In 1914, the First World War began, once again changing Colosser's profession. He initially joined the Landsturm, assisting with military construction. During his service, he became a site manager in Building Department III, due to his architectural experience. In 1916, he began directing the construction of large-scale ammunition factories. However, in 1919, the First World War ended with a German defeat, and with it Colosser's employment.

When the Economic Party was created in 1920 by Hermann Drewitz and Johann Viktor Bredt, among others, Colosser would join the party the same year it was created.
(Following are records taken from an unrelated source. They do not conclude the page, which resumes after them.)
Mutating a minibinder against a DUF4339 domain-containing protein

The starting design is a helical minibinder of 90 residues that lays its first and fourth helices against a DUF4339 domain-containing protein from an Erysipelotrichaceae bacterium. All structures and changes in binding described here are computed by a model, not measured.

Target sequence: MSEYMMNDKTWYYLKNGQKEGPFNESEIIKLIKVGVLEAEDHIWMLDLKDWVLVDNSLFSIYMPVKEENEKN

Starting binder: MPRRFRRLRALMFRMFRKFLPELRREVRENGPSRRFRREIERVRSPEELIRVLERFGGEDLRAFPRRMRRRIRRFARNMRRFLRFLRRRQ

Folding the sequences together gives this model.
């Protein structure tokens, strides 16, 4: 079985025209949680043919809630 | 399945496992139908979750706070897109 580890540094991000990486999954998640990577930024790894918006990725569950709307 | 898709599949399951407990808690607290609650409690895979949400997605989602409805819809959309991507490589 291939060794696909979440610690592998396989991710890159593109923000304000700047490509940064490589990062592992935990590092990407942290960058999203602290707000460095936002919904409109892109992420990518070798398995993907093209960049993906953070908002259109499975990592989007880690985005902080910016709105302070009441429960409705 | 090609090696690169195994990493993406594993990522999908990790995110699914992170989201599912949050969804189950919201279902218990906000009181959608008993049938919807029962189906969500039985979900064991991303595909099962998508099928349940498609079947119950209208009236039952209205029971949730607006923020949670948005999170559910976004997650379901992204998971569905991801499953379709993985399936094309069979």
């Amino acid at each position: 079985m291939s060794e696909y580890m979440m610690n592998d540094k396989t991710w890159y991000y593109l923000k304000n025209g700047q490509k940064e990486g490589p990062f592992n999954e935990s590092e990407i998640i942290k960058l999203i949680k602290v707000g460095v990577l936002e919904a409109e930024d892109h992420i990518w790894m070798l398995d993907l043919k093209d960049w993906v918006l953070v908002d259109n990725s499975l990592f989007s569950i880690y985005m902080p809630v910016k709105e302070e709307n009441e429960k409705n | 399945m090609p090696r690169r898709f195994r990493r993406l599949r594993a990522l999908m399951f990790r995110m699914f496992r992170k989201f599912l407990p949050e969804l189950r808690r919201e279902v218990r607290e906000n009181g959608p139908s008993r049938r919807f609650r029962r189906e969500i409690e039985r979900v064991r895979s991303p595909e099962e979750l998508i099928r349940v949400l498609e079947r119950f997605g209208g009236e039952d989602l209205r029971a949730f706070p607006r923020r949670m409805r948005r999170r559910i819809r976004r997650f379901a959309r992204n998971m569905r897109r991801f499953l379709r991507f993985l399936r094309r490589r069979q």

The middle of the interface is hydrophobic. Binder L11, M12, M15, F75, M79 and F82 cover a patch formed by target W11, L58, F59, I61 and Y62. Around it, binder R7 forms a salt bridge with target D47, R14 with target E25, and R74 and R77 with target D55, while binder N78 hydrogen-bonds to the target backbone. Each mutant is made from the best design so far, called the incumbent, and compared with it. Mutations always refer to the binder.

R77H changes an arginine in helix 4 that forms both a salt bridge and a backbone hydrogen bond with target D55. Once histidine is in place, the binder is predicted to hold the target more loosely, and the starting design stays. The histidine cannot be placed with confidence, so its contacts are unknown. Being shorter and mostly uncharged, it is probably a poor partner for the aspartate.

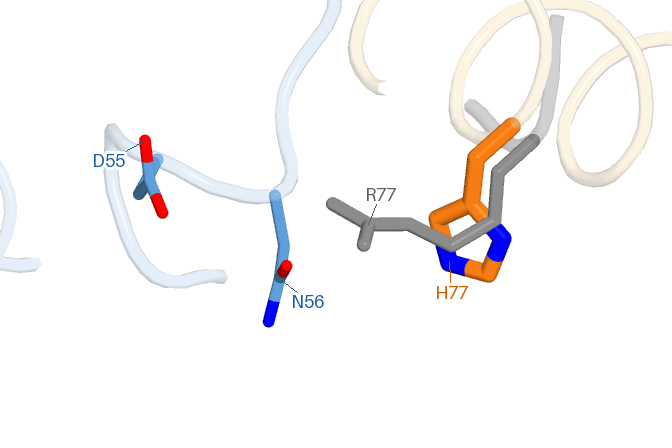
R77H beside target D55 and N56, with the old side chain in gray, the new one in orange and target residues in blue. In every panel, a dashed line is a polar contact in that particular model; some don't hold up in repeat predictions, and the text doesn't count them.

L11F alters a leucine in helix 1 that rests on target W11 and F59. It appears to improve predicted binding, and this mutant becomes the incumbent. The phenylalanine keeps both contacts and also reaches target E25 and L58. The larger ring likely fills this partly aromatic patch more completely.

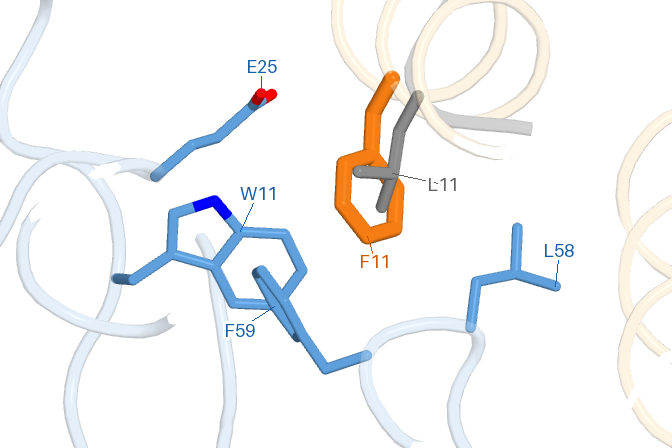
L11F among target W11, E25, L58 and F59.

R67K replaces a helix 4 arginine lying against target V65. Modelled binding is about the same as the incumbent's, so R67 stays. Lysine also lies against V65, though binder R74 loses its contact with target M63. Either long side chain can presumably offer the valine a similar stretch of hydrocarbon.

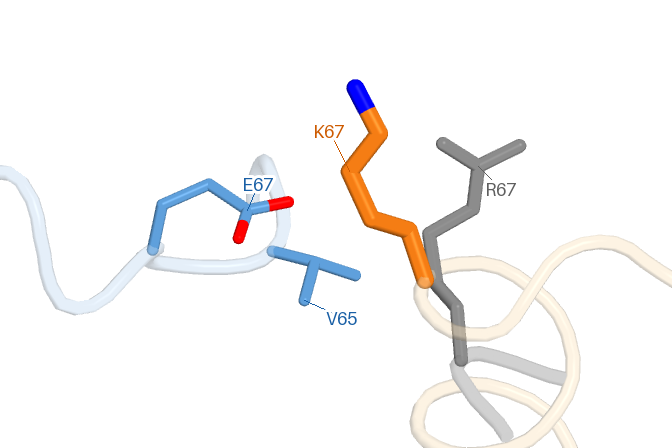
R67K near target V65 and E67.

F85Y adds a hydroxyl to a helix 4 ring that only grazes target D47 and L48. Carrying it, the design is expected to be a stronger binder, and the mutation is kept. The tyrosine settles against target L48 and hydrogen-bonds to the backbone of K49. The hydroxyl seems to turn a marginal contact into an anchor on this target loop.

He would rise to become deputy party chairman by 1924, remaining in this position until his resignation from the party in 1931; he would further serve the party as chief propagandist from 1924 to 1930. As a member of the Economic Party, he would serve in a series of representative positions: as Stadtverordneter of the Berlin City Council from 1925 to 1927, member of the Landtag of Prussia from 1927 until the Prussian election the following year, and as a national Reichstag deputy from 1928 to 1932. He participated in numerous professional associations within the construction sector, notably serving on the executive board of the German Craftsmen's Association.

== Colosser Affair ==
In November 1930, following Carl Ladendorff's attempts to reduce party chairman Hermann Drewitz's control of the Economic Party, Colosser first accused — and in the following month — launched charges against Drewitz for embezzlement. In January of the next year, Drewitz was retained as party leader by the party's leadership, with investigations by a party court pending. In March, Drewitz was exonerated of the embezzlement allegations, soon followed by decisively winning re-election as party leader. Concurrently, the party leadership began expulsion procedures against Colosser, leading to his resignation from the Economic Party. He would join the German State Party, a centrist liberal party.
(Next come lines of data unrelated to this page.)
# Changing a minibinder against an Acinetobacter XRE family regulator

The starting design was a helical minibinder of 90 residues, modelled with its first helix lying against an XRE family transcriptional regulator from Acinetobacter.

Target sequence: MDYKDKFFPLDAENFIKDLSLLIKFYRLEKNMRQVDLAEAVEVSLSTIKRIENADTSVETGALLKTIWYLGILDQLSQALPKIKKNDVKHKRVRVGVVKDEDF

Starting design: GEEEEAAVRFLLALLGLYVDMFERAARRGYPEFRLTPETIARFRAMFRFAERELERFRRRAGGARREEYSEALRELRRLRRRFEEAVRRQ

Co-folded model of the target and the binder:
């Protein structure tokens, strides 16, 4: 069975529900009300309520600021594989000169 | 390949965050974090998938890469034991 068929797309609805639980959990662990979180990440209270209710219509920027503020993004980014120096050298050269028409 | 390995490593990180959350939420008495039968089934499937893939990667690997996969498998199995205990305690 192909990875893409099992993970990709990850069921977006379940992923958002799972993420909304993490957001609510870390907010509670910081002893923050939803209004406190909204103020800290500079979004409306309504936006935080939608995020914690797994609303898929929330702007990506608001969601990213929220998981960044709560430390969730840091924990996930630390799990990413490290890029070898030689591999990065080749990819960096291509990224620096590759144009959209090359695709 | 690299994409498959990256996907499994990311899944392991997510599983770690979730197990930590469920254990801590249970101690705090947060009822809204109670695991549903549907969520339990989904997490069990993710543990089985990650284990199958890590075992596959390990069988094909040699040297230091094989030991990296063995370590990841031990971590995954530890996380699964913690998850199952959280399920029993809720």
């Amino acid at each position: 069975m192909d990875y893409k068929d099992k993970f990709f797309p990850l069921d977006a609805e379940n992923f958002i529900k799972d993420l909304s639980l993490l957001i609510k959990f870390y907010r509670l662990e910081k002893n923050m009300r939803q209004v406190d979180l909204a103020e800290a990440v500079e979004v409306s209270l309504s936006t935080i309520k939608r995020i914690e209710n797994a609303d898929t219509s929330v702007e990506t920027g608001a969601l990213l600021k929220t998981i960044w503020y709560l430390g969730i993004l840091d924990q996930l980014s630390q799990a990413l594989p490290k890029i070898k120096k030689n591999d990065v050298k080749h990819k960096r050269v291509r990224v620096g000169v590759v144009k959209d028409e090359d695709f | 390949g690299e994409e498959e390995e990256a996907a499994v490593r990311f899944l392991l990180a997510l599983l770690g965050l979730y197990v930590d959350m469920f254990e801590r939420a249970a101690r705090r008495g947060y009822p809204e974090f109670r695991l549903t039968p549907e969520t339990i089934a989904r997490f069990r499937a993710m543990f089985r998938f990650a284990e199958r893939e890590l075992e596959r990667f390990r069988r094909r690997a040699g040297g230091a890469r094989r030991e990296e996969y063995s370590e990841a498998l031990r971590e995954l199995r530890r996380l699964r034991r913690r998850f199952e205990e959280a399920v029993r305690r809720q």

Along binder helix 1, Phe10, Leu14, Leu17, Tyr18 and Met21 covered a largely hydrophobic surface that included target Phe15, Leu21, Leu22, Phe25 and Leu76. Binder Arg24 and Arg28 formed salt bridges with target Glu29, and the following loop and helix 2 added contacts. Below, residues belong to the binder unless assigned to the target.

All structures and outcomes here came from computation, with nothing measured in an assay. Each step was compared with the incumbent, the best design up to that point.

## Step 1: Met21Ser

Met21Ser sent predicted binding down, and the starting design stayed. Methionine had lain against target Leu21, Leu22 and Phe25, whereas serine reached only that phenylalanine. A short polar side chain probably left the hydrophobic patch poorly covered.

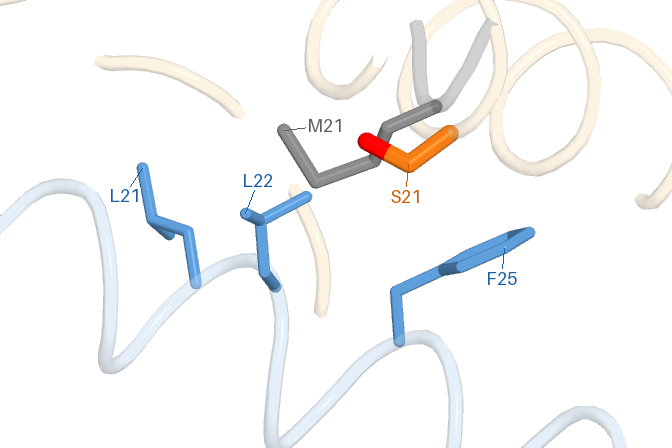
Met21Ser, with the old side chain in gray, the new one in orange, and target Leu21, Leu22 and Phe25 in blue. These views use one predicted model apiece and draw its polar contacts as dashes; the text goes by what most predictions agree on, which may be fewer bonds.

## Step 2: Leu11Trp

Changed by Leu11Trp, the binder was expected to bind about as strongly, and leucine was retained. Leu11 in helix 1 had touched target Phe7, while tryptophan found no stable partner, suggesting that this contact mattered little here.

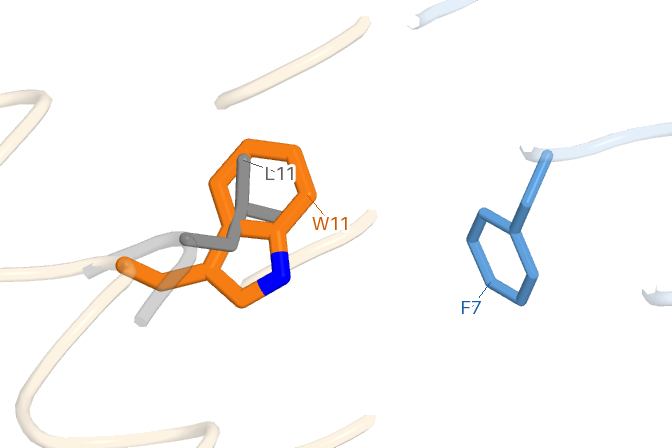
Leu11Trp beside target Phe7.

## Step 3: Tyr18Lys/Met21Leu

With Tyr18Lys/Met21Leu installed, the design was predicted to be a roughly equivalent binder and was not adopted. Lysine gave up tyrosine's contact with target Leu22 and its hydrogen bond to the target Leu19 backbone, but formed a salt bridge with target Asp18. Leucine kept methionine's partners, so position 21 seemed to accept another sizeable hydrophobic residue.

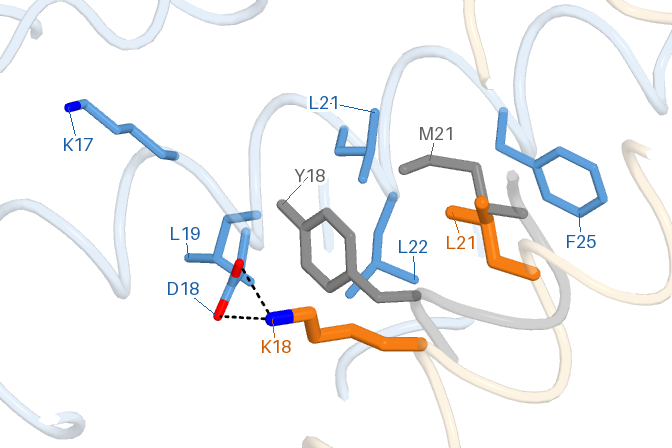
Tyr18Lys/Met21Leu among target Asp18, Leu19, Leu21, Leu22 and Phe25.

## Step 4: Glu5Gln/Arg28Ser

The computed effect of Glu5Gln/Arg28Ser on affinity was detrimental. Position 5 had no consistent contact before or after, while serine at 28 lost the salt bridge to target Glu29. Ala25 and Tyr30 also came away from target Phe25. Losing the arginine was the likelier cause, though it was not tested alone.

According to Social Democratic Party of Germany-affiliated newspaper Vorwärts, on 25 January 1931, Colosser filed a formal legal complaint against Drewitz, alongside the internal party dispute. He accused Drewitz of similar allegations to those he submitted to the Economic Party's leadership: embezzlement, fraud, and breach of trust. However, on 25 August, the regional Generalstaatsanwalt discontinued the legal proceedings; Colosser's legal challenges against Drewitz ended.